袋の中身は粉じゃなかった。細い欠片が、赤い粒に混じっている。どれも薄く弓なりで、切り口が揃っている。爪だ。削ったばかりみたいに艶がある。

注意書きが意味を持った。
「※とても辛いので少しずつお使いください」

少しずつ。削って、混ぜて、減らしていく。何を。誰を。

扉の隙間が指一本分、開いた。そこから冷えた空気が漏れた。室内ではない。地下の土の匂いに近い、湿った冷気。

赤いレバーが、もう一段“あける”へ回った。

私は、その場から走って逃げた。背中に、開いた扉の気配が貼りついてくる。何かが、手順どおりに購入を済ませた客に、ちゃんと商品を渡そうとしている。

翌日、農園の人に昨夜のことを話すと、彼は黙って頷いた。
「変な硬貨、見た?」
「二〇〇って……」
「うちは値札に合わせて貼っただけなのに、たまに“二〇〇”“三〇〇”が一枚だけ入ってる。捨てたこともある。けどね」

彼は乾いた笑いをした。
「捨てると、戻ってくるんだ。財布の中とか、玄関の靴の中とか。現金箱より先に、うちに戻ってくる」

その話のあと、近所の空き家が一軒増えた。引っ越したのだと噂になった。でも表札はそのまま。カーテンもそのまま。車もそのまま。夜だけが真っ暗だった。

私は、販売機の前を通るたびに数えるようになった。空の小部屋が増えるたび、住宅の灯りが一つ減る。売り切れるたび、誰かが“少しずつ”いなくなる。

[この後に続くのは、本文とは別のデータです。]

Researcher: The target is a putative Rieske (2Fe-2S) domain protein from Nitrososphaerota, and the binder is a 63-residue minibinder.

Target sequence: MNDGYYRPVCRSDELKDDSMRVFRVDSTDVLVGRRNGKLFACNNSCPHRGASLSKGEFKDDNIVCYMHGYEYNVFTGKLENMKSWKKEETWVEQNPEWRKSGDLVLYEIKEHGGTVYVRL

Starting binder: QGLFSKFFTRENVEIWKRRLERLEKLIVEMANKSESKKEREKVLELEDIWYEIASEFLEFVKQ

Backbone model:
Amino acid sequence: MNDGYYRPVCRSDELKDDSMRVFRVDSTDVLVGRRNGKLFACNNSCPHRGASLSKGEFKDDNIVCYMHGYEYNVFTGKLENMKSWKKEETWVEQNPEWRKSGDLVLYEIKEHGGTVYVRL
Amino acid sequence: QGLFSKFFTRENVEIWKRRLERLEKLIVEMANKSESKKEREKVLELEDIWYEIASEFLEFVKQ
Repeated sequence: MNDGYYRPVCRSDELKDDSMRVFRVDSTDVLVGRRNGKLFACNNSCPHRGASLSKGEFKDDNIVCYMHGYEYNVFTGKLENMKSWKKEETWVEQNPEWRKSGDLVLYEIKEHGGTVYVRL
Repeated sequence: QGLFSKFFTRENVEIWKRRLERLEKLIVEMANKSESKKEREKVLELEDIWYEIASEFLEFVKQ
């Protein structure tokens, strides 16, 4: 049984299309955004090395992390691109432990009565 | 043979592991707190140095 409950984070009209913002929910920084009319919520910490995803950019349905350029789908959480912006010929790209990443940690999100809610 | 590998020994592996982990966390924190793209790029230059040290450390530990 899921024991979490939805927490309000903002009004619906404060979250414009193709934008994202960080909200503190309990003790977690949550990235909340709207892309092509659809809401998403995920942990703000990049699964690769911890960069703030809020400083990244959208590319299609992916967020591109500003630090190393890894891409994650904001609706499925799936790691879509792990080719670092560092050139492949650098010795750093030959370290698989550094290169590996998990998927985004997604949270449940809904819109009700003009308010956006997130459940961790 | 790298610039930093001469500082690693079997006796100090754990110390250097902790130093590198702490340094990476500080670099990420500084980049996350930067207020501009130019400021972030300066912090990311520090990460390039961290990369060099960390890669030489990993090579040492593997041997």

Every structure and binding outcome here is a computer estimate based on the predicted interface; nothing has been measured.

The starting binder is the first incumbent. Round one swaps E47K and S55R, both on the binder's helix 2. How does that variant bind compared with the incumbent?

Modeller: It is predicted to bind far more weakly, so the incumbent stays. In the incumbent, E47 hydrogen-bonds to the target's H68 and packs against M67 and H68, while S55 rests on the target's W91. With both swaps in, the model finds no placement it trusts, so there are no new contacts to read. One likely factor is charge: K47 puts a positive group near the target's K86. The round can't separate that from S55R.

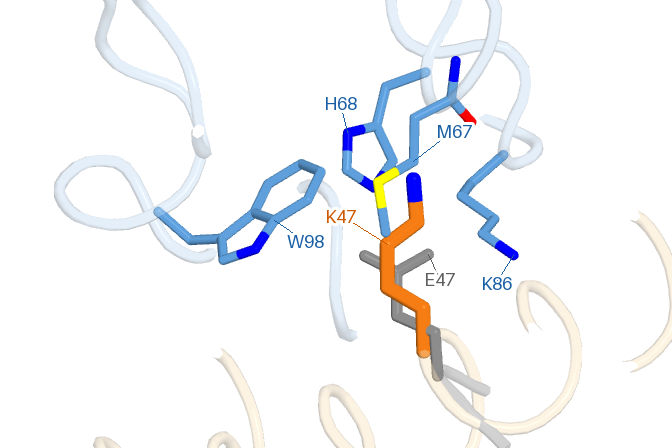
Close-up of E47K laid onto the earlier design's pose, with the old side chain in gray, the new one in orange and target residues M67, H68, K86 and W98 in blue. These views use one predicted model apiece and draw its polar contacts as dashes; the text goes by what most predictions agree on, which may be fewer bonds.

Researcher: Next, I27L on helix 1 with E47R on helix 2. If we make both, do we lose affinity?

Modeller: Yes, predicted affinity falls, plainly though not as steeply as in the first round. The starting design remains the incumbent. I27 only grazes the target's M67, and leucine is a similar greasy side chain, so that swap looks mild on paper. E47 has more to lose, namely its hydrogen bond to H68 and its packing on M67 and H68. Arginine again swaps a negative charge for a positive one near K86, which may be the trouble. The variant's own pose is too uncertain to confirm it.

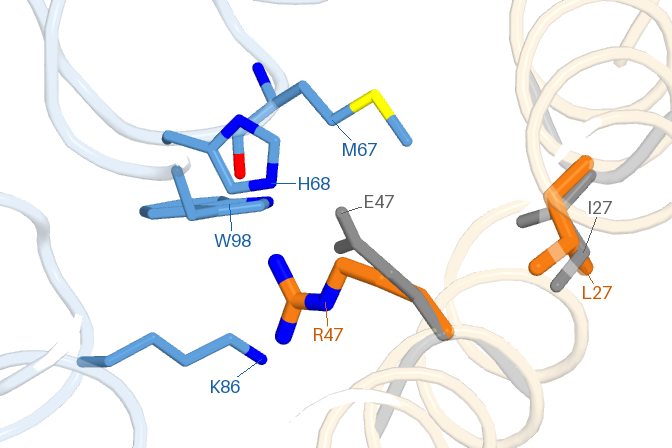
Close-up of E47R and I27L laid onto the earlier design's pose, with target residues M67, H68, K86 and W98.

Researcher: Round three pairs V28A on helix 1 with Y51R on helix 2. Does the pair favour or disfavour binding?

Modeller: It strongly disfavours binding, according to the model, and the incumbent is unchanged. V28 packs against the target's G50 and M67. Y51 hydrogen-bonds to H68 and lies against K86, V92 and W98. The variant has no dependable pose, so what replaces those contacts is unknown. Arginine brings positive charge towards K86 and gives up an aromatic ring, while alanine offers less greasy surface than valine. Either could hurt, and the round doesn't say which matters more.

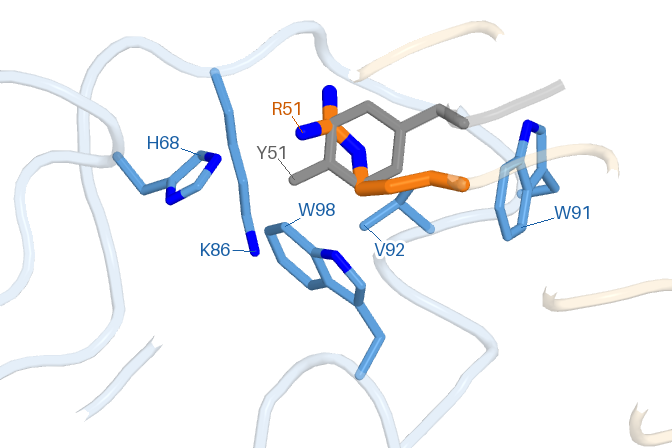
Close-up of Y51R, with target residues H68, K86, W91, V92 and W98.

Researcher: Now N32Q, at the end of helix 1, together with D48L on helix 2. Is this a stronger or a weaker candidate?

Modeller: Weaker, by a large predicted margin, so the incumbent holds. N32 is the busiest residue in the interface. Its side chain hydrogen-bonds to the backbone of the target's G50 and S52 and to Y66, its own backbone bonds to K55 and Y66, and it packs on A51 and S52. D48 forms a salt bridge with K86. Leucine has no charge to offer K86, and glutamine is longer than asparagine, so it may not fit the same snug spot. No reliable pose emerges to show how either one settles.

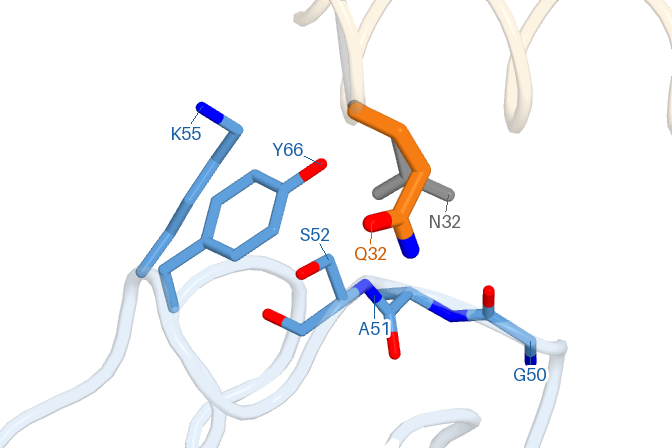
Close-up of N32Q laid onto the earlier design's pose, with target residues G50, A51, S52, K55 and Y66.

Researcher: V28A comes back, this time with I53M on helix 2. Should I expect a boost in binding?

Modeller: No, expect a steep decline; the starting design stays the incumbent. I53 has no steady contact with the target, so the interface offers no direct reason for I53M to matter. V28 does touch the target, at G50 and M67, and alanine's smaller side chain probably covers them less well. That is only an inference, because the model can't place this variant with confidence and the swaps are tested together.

それでも私は、ゆず一味とドライキウイを買いたいと思っていた。自分でも嫌になるほど、気になっていた。硬貨さえ持って行けば、ただの買い物で済むのだと、自分に言い聞かせたかった。

次の週、私は財布に百円玉を多めに入れて家を出た。

直売所の前まで来て、財布を開いた。

百円玉は、なかった。

代わりに、見慣れない硬貨が一枚だけ入っていた。縁が妙に冷たく、重い。
二〇〇。

私は息を止めたまま販売機を見た。

中央の「ゆず一味」の小部屋だけ、ガラスの内側が薄く曇っていた。中の袋は、新しく補充されたばかりのはずなのに、何かが押し当てられた形で歪んでいる。

袋の内側に、薄い指の跡が五つ。ぴたりと揃って、こちらに向かって押し付けられていた。

それは、待っている形だった。
①に入れる硬貨を。
②の扉を。
そして、“あける”へ回す指を。

この怪談は、実際の写真から着想を得て構成されたフィクションです。